I recall running into the filmmakers a lot in the wildly diverse, wildly fun club scene of the 1980s, and I asked if their work on gender issues was a direct offshoot of their past and all the vivid characters they encountered after dark.
“I suppose, in a way, yes, “Bailey said. “New nightlife then was sort of gender-fluid, not this binary male/ female thing. It was a very evolved perspective, and we took for granted what other people in other parts of the country had never been exposed to.
“You asked if I had a favorite celebrity or personality, of everyone we ever worked with. We end up falling in love with all of our subjects. It makes sense because if you’re not fundamentally engaged by a person you’re making a film about, it’s quite hard to get through it. People are so rich and complex, and I think that’s why we like telling the stories of people who are not overexposed yet under-revealed.
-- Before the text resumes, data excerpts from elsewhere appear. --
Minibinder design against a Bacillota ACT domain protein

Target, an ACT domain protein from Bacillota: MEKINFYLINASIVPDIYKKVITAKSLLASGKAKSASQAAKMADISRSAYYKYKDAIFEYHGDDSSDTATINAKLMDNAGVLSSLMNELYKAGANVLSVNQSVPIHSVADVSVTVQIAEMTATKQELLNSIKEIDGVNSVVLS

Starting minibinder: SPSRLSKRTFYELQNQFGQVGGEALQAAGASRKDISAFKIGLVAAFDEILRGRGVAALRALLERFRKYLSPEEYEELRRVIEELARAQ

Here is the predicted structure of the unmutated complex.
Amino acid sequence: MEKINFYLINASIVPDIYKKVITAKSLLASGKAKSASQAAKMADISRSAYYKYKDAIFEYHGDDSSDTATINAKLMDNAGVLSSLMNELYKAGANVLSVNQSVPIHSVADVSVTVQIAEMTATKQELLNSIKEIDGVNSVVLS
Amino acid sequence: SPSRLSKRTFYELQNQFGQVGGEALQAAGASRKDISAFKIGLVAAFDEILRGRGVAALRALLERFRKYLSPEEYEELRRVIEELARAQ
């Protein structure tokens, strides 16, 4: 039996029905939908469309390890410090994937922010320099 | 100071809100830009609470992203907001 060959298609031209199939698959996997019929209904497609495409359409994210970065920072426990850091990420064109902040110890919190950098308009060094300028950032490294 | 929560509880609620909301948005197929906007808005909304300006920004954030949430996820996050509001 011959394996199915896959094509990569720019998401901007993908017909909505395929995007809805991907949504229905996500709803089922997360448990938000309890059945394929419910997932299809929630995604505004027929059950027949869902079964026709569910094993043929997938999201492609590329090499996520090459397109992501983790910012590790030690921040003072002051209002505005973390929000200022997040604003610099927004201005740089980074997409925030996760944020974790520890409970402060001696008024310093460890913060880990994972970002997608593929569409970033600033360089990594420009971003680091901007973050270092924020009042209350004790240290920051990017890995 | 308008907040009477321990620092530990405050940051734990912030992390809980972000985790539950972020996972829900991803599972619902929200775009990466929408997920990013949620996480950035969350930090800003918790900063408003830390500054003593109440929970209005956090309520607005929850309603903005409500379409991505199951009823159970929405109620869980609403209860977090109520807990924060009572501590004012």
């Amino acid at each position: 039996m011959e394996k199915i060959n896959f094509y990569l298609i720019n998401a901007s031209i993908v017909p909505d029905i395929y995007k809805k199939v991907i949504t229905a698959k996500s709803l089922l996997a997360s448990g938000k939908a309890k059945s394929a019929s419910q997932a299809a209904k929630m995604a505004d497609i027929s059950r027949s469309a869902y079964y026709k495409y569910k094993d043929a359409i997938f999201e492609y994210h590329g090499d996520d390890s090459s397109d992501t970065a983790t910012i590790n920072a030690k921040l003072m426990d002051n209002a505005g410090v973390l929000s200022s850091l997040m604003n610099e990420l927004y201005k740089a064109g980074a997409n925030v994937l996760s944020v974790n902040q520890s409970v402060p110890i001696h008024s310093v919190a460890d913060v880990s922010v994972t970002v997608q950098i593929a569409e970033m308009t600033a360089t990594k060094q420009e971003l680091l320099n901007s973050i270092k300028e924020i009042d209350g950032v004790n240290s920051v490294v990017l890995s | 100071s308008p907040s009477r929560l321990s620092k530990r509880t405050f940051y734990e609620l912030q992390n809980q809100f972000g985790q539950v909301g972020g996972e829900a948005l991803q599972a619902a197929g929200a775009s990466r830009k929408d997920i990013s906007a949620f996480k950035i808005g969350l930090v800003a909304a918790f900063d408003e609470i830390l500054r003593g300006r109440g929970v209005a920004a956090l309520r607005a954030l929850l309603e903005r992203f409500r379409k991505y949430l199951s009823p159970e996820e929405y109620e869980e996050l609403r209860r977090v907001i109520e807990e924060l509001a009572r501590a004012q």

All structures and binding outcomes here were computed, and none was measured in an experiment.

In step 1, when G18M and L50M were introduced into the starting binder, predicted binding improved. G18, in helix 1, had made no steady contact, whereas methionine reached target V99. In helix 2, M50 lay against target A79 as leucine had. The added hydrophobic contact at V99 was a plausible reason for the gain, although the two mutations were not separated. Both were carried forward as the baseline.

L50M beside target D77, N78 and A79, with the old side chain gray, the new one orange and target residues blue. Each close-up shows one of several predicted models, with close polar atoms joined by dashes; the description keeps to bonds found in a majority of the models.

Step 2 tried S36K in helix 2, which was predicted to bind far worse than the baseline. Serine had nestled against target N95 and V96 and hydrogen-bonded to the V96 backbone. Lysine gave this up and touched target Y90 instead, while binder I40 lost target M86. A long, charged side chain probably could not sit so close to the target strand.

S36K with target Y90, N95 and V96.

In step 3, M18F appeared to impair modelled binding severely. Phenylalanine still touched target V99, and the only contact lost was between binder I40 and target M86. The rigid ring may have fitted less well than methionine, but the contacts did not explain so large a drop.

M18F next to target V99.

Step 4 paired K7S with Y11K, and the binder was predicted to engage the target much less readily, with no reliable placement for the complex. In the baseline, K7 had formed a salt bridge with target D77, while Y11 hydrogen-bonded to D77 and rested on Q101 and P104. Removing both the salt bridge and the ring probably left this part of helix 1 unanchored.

Like Monica Lewinsky –– everybody thought they knew who she was and what she was about and it really wasn’t the truth of it, at all. We all have our prejudices, which are informed by ignorance, really, and when you really get to know someone, everybody is a treasure. In our films we give audiences 360-degree portraits.”
“Party Monster” was quite an achievement. Not only was it a wonderfully cast and filmed first feature, but it delivered the nigh-impossible, actually recreating the heady, druggy ambiance of New York nightlife, before Giuliani and his crowd turned Manhattan into a sterile mall of chain businesses. Restaging any kind of scene is fraught with challenges and frequent error (see films like “54” and “The Last Days of Disco”), but they really pulled it off.
Bailey said, “I feel some people felt we didn’t quite get it right. But Macaulay Culkin really embraced it. He was great and really went for it. And Seth Green, too. We had an excellent cast and they brought so much of themselves to it.
“Michael Alig had some issues with it. He was thrilled that Macaulay was played him, but he had issues with some of the details. But Michael is still around, doing…”
The filmmakers are involved with a number of future projects they’re not at liberty to divulge at the moment.
Bailey said, “It’s a great time for unscripted docs because there are so many outlets and platforms, but I have to say that HBO was there first and foremost and have really created this very rich climate of documentary storytelling. They were there from the beginning, and amazingly supportive.”